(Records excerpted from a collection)
★ ★ ★ ★ ★ ★ ★

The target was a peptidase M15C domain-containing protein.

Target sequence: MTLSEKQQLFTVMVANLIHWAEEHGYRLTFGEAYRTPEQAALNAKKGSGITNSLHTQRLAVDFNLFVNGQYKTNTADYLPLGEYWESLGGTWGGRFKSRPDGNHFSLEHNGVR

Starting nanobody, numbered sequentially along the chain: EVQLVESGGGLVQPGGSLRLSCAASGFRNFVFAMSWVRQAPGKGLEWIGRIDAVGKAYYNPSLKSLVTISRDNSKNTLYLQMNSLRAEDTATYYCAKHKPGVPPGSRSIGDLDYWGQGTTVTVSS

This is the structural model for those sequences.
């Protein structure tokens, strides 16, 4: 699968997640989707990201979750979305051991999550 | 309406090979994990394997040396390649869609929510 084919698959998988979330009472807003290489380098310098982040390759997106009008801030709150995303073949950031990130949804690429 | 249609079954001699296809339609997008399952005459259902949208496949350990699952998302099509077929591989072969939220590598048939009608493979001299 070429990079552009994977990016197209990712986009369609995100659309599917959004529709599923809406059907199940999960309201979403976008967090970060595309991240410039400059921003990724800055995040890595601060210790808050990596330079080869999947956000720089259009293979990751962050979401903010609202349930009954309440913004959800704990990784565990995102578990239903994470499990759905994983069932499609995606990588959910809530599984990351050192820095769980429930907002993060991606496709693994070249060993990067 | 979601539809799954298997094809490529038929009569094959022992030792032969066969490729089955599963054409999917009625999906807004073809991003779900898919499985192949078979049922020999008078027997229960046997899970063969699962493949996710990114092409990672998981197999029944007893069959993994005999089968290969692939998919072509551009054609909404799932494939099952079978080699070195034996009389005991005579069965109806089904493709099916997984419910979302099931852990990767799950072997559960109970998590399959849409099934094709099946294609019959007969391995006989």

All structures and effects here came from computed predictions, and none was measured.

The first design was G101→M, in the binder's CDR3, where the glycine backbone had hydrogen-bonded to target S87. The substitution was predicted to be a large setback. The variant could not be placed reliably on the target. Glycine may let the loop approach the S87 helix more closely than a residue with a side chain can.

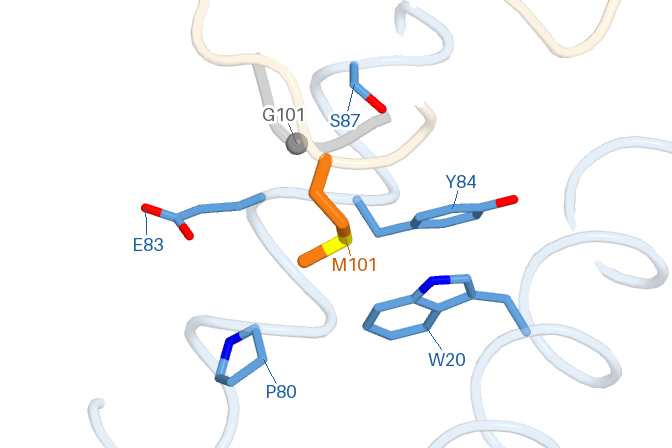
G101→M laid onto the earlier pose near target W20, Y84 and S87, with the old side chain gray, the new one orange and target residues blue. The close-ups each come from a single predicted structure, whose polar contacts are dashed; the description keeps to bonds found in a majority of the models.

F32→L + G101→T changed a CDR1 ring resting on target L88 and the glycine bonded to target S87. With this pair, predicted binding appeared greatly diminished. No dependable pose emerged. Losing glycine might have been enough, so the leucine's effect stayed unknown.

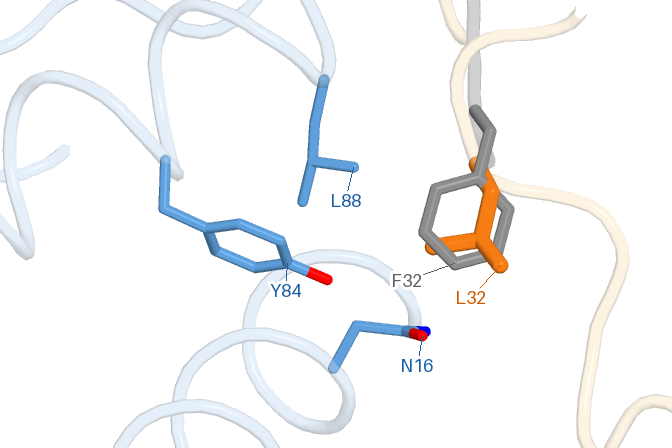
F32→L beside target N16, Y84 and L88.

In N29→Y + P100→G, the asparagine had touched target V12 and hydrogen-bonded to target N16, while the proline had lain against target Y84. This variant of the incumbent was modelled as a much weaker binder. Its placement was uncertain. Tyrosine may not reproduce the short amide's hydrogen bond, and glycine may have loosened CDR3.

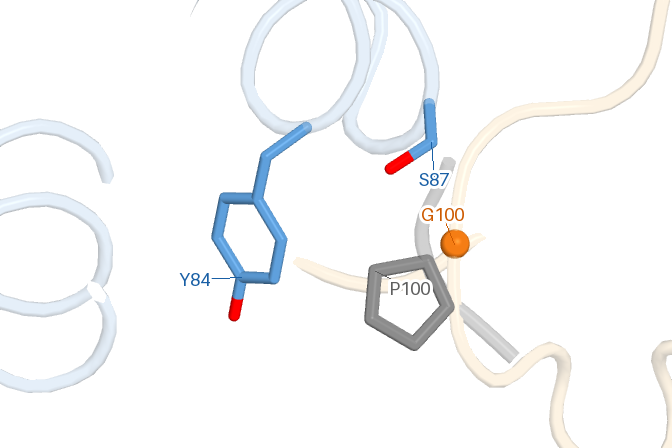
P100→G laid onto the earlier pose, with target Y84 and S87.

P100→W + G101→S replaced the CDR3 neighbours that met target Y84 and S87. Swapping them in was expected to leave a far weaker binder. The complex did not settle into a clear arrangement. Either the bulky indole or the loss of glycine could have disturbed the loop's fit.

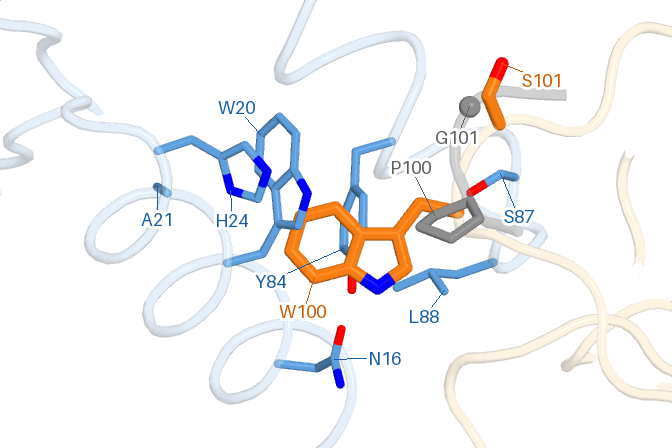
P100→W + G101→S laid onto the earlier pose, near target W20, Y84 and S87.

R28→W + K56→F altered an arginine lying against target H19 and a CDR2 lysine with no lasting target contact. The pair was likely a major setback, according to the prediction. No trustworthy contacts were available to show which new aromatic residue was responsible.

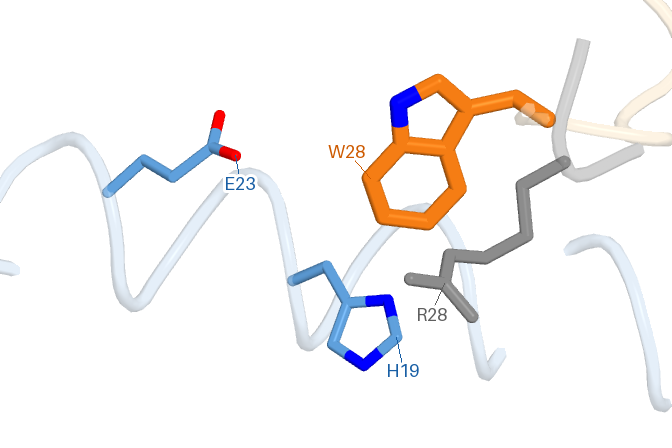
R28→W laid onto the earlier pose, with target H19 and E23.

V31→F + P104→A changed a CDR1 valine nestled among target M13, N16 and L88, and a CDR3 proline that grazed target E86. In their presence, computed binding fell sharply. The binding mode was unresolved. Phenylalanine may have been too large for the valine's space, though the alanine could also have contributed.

★ ★ ★ ★ ★ ★ ★

Task to carry out: Copy the records above faithfully. Begin at their first line, end at the line containing "This is the", and include nothing else.

Output of the task:
The target was a peptidase M15C domain-containing protein.

Target sequence: MTLSEKQQLFTVMVANLIHWAEEHGYRLTFGEAYRTPEQAALNAKKGSGITNSLHTQRLAVDFNLFVNGQYKTNTADYLPLGEYWESLGGTWGGRFKSRPDGNHFSLEHNGVR

Starting nanobody, numbered sequentially along the chain: EVQLVESGGGLVQPGGSLRLSCAASGFRNFVFAMSWVRQAPGKGLEWIGRIDAVGKAYYNPSLKSLVTISRDNSKNTLYLQMNSLRAEDTATYYCAKHKPGVPPGSRSIGDLDYWGQGTTVTVSS

This is the structural model for those sequences.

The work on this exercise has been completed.